J'ai toujours aimé mélanger les supports. Comme je ne suis pas spécialiste d'une discipline en particulier, j'ai le sentiment de pouvoir apporter un regard neuf. J'admire les personnes qui se consacrent à la maîtrise d'un seul métier, mais si je ne fais qu'une seule chose pendant trop longtemps, je m'ennuie, et lorsque je ne suis pas enthousiaste, je ne peux pas faire du bon travail. Le meilleur moyen pour moi de stimuler la créativité est de changer de lieu ou de technique. Essayer quelque chose de nouveau peut signifier que je manque d'expérience, mais ce que je perds, je le gagne en fraîcheur.

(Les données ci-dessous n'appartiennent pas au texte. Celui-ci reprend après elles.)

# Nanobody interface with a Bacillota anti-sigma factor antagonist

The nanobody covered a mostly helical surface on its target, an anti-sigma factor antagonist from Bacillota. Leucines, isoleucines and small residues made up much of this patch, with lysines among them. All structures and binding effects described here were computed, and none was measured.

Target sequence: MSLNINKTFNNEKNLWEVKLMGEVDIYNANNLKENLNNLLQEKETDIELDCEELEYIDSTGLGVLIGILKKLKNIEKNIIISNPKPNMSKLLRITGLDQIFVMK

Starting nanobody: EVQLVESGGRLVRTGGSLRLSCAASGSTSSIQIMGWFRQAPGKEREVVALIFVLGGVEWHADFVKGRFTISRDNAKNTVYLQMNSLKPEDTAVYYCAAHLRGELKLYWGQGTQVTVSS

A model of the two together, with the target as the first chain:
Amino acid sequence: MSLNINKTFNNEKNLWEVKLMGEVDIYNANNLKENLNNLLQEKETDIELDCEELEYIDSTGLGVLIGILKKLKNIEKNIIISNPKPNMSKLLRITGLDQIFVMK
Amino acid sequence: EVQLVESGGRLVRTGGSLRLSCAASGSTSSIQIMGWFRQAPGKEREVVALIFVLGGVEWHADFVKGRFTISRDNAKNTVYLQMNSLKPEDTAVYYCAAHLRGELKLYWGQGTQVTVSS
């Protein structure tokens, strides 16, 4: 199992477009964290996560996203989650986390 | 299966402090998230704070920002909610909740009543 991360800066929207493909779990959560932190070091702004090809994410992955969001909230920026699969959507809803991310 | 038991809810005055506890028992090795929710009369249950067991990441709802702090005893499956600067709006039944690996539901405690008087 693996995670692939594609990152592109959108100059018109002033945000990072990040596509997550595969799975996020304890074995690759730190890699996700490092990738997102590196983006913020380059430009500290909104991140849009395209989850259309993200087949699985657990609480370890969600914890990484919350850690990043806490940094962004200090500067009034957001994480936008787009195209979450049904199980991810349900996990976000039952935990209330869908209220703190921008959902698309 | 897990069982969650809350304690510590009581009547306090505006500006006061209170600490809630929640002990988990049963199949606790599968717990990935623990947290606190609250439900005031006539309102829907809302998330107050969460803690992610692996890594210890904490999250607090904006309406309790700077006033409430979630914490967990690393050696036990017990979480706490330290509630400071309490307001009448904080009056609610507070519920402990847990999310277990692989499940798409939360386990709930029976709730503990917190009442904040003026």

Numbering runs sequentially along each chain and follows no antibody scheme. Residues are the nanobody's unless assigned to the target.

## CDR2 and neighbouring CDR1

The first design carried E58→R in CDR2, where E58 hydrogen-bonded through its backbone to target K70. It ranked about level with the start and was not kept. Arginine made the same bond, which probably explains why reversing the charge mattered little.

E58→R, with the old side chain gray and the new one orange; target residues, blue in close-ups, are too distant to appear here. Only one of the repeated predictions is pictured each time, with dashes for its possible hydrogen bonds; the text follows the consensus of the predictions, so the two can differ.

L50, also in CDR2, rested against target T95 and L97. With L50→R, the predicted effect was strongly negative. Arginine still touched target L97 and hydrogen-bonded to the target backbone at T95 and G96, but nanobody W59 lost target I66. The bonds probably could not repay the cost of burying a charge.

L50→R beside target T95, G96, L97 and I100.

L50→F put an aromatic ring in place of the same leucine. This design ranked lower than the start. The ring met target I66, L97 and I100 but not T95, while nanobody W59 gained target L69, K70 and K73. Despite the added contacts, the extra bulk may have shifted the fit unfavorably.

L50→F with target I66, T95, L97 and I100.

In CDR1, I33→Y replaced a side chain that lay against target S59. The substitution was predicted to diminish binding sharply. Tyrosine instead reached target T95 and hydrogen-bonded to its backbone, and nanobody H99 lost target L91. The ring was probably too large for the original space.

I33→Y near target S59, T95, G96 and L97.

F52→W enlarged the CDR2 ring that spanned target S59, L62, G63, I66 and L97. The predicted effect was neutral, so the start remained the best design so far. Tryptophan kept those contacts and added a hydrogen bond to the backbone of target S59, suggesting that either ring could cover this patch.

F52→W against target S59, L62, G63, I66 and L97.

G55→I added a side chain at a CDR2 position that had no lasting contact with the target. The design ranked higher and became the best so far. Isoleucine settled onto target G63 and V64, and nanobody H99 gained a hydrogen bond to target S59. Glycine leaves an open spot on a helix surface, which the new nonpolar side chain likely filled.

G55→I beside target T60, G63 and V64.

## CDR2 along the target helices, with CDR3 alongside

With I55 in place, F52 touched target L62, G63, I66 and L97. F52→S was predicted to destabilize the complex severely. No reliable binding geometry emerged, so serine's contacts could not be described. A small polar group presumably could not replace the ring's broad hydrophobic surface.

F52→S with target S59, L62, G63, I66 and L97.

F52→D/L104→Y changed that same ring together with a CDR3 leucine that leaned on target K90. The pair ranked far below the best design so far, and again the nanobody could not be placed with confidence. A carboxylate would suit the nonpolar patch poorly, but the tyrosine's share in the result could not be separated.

-- Votre travail va de la création de pochettes de disques à la réalisation de films. Cela doit être à la fois difficile et stressant par moments. Comment apaiser votre esprit ?
Au fil des ans, je me suis toujours efforcé de passer à l'étape suivante, en réalisant progressivement des vidéos musicales pour des amis, puis des artistes plus importants, des publicités et des courts métrages, et enfin en décidant de réaliser un long métrage. Ce film a été de loin le projet le plus stressant que j'aie jamais réalisé. Il s'agissait d'un projet à gros budget, qui impliquait de nombreuses personnes et dont chaque décision devait être approuvée. Il y a eu des moments où je me suis dit : "Tout cela pourrait s'arrêter maintenant, cela pourrait ne jamais arriver." Lorsque je créais des œuvres d'art, c'était plus simple. J'ai créé des images colorées, ludiques, faciles à aborder, qui ont rarement fait l'objet de critiques acerbes. Mais avec des projets plus importants, l'ampleur, la responsabilité, les coûts et les délais ont augmenté, tout comme la pression. Pour l'instant, je cherche encore comment gérer ce stress. J'ai commencé à prendre des instruments et à refaire de la musique, juste pour moi. Lorsque tout ce que vous créez est destiné à des clients ou à un public, la pression monte. Créer quelque chose pour mon seul plaisir me permet de retrouver un meilleur état d'esprit.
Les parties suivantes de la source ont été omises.